### Task data

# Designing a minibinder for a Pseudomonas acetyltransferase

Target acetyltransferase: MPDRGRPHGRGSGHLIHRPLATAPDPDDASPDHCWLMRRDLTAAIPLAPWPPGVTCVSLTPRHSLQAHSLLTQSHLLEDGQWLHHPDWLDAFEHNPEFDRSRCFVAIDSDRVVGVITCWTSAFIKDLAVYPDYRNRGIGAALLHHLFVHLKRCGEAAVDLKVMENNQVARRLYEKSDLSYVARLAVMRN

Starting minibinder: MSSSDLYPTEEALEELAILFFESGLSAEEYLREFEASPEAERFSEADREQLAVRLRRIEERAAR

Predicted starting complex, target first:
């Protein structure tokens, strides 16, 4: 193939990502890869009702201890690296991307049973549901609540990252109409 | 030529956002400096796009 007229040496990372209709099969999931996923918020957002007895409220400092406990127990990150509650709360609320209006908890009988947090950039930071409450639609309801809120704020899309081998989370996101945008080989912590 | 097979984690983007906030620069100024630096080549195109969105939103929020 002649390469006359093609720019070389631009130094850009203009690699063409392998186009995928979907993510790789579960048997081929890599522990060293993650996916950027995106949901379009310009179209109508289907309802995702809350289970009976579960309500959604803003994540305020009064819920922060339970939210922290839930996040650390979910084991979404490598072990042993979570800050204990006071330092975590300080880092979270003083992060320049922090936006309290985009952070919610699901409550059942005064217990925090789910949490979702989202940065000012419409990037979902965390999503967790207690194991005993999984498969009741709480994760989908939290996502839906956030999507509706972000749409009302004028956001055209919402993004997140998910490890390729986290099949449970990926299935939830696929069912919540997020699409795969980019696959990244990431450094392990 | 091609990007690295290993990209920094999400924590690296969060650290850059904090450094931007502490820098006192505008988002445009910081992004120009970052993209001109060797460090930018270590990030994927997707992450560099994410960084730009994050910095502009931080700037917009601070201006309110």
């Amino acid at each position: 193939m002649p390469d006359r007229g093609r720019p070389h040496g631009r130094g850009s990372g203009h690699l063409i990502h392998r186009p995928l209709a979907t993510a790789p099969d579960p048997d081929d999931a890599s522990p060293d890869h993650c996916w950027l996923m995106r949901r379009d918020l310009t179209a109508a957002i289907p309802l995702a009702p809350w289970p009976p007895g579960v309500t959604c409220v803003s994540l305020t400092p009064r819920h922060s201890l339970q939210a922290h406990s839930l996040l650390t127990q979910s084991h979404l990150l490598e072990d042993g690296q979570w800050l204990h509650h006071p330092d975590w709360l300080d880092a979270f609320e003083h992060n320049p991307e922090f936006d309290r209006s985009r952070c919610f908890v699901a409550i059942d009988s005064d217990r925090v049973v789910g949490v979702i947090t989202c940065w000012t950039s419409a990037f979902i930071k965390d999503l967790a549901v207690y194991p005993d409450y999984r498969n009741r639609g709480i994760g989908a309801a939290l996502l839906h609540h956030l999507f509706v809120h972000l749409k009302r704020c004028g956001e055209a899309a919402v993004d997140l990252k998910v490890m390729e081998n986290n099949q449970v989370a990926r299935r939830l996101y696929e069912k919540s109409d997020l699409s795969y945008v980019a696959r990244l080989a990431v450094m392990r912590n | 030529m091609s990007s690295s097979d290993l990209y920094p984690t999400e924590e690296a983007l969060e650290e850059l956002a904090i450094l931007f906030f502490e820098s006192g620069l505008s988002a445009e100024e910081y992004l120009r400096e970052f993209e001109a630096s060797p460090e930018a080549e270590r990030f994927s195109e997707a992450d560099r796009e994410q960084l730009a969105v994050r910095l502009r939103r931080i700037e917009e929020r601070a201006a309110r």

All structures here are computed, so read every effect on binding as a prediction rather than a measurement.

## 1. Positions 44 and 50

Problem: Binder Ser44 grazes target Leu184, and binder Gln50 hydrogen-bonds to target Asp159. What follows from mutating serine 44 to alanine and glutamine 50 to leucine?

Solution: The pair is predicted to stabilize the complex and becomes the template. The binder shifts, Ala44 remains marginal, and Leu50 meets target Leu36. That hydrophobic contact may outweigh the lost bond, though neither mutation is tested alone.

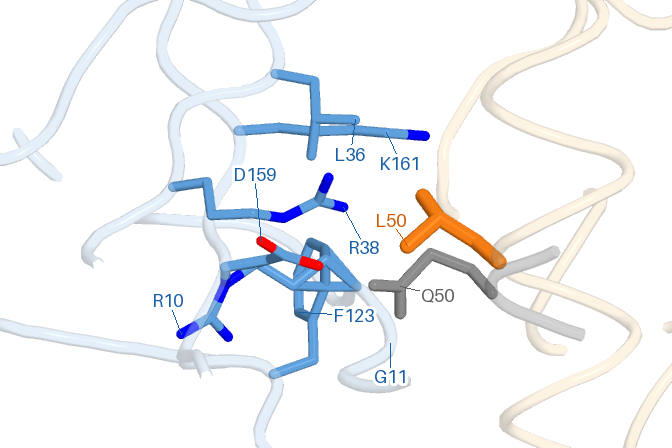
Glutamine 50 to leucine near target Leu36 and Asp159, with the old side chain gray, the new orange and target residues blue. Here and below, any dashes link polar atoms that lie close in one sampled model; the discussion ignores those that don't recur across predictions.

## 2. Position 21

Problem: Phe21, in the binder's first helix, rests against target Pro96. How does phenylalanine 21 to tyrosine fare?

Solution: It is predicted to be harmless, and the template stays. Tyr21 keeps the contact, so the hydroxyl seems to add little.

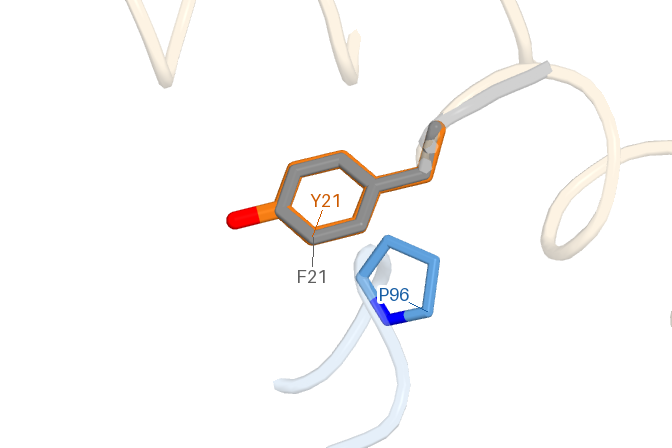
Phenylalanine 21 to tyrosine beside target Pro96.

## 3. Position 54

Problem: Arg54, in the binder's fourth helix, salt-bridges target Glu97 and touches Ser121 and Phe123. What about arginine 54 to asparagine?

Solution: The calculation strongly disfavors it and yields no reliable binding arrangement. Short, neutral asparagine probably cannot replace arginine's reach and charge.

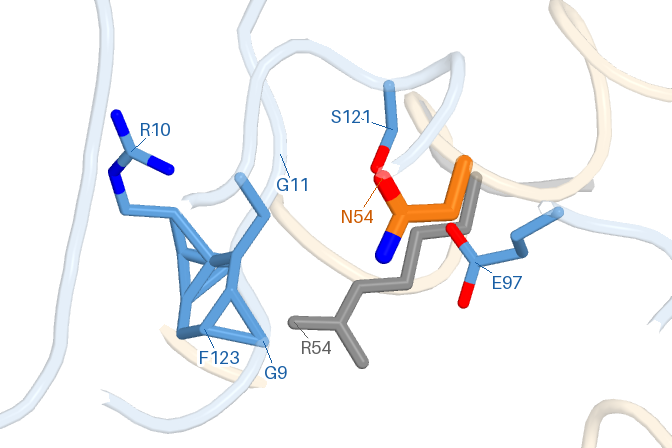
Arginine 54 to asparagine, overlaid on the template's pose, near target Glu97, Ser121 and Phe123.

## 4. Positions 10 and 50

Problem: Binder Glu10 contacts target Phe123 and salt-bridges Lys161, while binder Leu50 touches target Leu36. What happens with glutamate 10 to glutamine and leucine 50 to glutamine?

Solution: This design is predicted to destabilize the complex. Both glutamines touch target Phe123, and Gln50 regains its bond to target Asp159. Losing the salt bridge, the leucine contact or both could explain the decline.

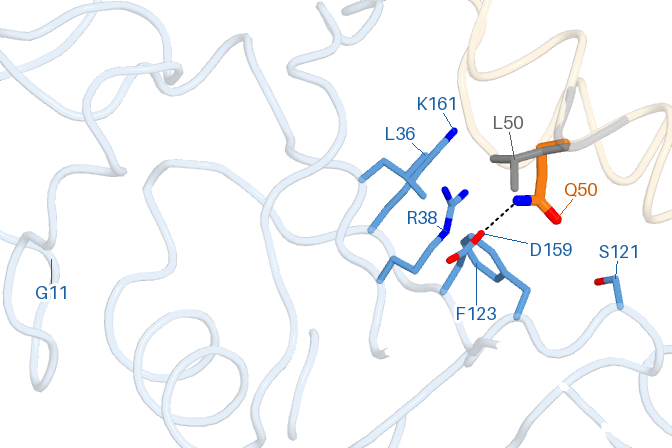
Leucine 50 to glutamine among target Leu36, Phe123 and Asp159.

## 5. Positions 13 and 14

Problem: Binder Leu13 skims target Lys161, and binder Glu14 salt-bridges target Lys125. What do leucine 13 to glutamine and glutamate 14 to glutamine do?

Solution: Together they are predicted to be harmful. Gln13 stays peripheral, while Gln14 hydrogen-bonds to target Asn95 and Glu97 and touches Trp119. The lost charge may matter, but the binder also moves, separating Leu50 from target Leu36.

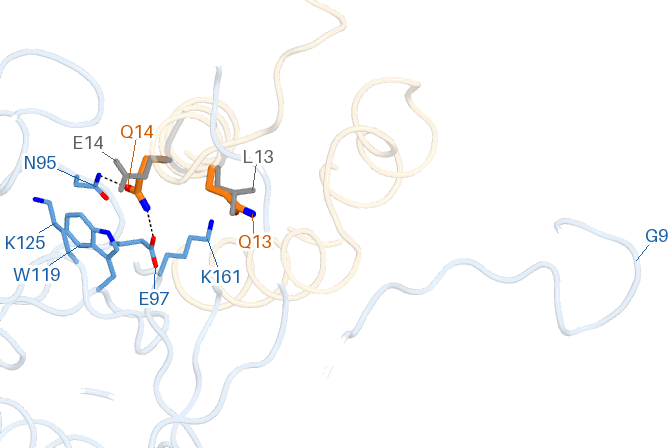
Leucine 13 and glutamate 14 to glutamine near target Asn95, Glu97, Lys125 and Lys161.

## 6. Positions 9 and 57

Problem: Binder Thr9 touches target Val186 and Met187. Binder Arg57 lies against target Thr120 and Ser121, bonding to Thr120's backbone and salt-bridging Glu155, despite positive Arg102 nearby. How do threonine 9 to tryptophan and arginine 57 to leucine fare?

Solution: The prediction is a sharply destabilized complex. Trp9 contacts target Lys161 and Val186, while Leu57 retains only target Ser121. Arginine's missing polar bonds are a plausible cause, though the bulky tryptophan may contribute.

######
### Task data

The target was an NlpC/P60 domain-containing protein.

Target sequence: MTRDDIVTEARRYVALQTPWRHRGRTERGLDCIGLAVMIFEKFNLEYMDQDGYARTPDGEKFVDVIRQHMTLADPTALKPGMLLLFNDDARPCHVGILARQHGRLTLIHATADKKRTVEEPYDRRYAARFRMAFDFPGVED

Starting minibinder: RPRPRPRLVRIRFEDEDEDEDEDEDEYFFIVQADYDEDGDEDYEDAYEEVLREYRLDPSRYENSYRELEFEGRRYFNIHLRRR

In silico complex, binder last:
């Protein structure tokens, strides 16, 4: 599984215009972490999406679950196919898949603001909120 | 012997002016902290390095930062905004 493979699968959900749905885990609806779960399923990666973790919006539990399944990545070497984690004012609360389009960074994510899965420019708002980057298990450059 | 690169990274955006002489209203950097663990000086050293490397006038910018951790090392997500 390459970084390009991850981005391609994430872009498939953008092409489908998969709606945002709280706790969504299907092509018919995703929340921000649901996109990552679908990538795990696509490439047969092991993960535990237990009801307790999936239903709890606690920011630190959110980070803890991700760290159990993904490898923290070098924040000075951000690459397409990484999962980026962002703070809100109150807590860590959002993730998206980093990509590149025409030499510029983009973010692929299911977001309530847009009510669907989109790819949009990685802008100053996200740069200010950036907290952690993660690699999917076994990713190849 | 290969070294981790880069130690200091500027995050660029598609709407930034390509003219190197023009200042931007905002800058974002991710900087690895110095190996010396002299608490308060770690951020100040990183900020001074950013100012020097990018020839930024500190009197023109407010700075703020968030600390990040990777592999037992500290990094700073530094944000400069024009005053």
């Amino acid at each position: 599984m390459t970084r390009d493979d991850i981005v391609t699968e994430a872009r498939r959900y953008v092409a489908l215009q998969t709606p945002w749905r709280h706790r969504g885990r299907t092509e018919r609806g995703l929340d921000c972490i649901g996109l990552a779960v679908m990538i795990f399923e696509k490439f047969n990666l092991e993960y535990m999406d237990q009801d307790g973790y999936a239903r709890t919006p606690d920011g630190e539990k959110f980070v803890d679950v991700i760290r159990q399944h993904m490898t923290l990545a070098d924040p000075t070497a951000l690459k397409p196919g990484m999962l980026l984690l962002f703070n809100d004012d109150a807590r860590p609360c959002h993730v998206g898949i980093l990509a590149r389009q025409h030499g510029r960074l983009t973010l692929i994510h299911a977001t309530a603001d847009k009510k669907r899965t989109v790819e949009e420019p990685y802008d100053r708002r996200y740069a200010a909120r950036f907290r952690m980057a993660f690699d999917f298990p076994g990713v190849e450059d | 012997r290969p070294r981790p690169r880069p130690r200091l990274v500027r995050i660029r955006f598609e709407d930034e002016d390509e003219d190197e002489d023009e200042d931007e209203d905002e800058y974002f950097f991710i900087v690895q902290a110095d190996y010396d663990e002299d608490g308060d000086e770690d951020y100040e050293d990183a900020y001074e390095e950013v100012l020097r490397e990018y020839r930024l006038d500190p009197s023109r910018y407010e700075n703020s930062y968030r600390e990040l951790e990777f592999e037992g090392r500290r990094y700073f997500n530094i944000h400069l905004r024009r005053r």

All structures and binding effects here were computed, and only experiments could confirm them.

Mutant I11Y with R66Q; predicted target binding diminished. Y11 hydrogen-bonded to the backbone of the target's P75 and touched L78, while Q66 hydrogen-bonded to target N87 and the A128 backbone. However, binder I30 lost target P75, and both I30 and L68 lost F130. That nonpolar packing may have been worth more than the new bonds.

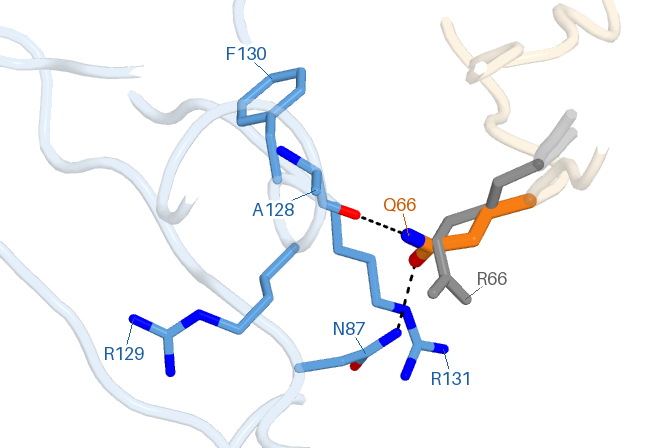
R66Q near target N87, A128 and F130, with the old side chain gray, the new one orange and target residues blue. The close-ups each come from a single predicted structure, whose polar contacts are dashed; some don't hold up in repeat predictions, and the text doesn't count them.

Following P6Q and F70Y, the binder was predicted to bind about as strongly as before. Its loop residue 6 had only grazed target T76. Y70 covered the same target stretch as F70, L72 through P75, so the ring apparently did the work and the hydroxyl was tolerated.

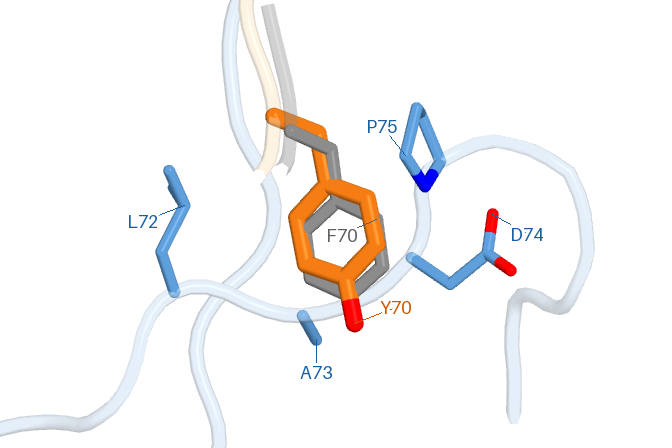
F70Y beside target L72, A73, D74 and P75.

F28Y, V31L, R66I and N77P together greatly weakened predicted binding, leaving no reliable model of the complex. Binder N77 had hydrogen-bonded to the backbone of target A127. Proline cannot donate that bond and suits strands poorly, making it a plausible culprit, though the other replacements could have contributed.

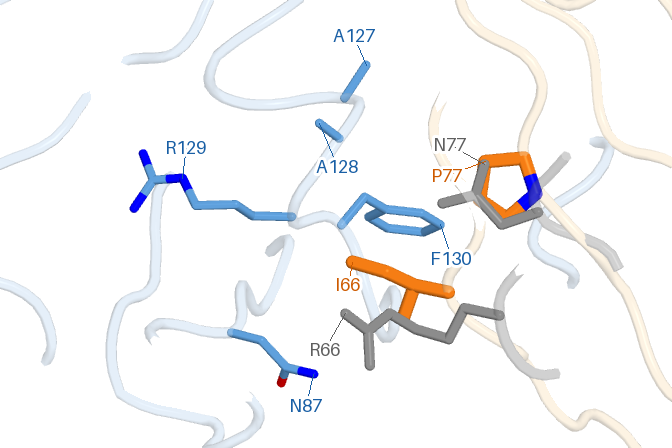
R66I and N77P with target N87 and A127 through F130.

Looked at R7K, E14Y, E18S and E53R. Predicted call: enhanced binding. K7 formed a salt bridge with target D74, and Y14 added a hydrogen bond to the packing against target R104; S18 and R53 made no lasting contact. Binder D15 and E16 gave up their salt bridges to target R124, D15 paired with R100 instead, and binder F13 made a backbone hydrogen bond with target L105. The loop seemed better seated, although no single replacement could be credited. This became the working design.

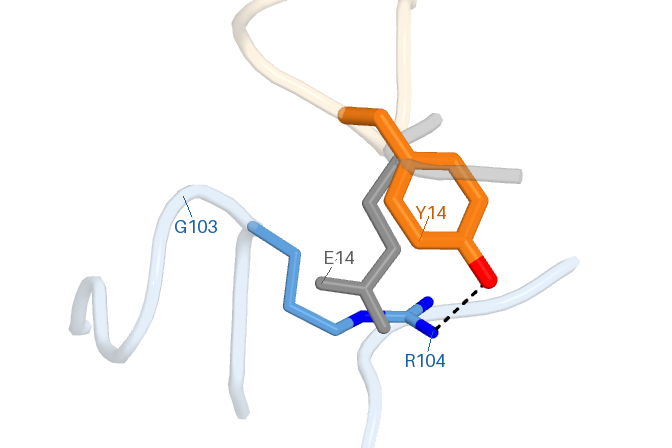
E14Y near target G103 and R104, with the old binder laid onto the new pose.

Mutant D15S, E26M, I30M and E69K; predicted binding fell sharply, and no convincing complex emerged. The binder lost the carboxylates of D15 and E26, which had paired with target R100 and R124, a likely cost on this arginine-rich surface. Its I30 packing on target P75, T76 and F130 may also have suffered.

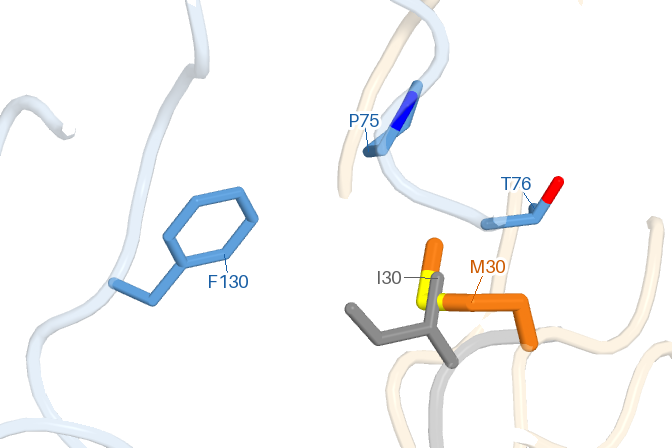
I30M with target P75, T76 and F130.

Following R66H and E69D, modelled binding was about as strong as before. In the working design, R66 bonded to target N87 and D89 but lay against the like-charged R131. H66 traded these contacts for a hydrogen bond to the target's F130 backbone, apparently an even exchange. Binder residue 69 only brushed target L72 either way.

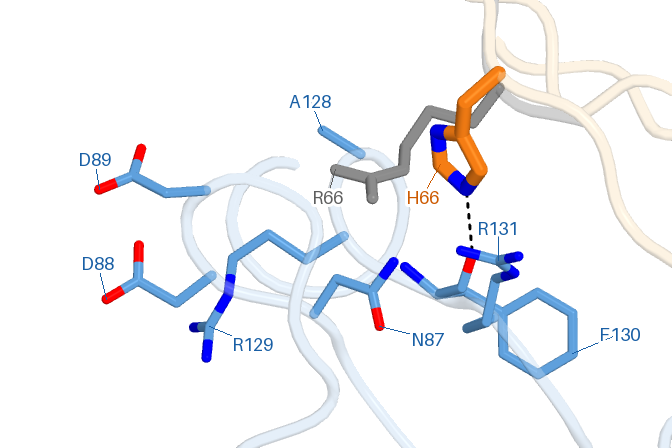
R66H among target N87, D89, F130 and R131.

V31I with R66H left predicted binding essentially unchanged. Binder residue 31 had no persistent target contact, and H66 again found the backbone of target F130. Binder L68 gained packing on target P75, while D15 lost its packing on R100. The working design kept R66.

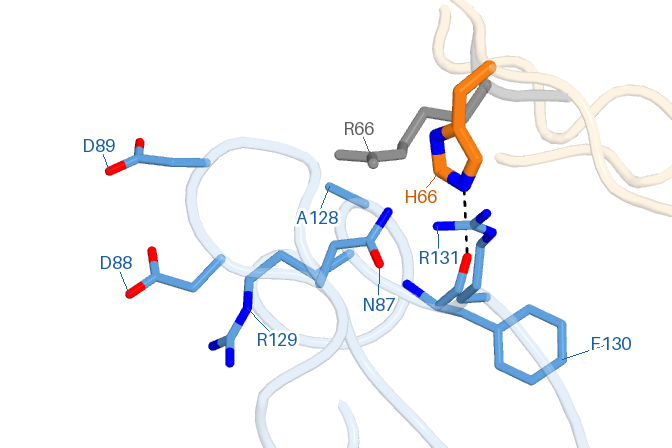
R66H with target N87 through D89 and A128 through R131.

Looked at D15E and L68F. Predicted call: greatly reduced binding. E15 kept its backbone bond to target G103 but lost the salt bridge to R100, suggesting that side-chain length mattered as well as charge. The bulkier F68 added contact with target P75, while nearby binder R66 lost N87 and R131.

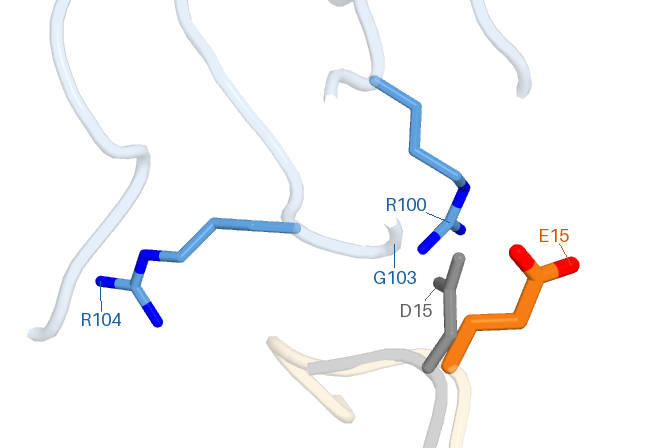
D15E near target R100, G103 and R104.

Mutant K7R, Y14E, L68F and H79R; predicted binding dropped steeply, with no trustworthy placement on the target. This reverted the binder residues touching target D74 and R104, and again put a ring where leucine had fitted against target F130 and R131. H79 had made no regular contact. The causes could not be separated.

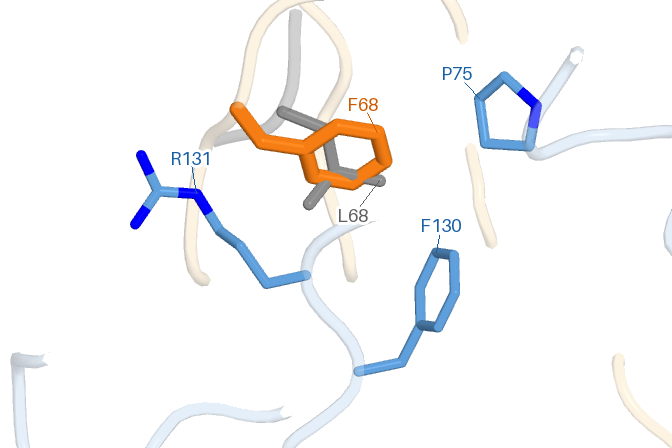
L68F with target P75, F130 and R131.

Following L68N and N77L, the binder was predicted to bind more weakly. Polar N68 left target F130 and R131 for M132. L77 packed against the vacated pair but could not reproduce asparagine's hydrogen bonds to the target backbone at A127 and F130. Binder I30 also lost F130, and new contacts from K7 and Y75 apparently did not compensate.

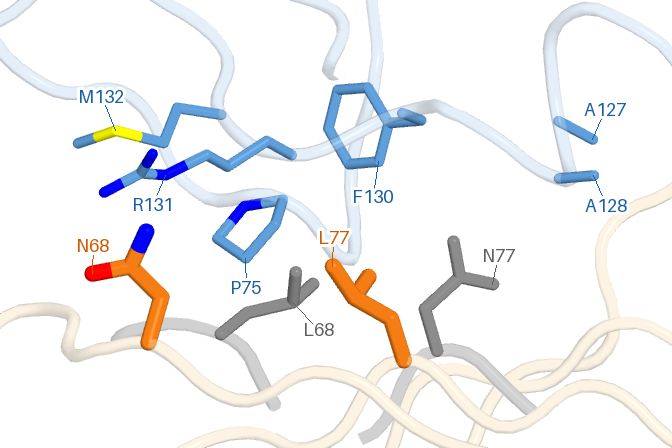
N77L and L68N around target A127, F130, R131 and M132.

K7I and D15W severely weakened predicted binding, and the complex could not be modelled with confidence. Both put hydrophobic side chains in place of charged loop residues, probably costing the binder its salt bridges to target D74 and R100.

######

Search the records for the word "Positions". Copy every line that has it.

## 1. Positions 44 and 50
## 4. Positions 10 and 50
## 5. Positions 13 and 14
## 6. Positions 9 and 57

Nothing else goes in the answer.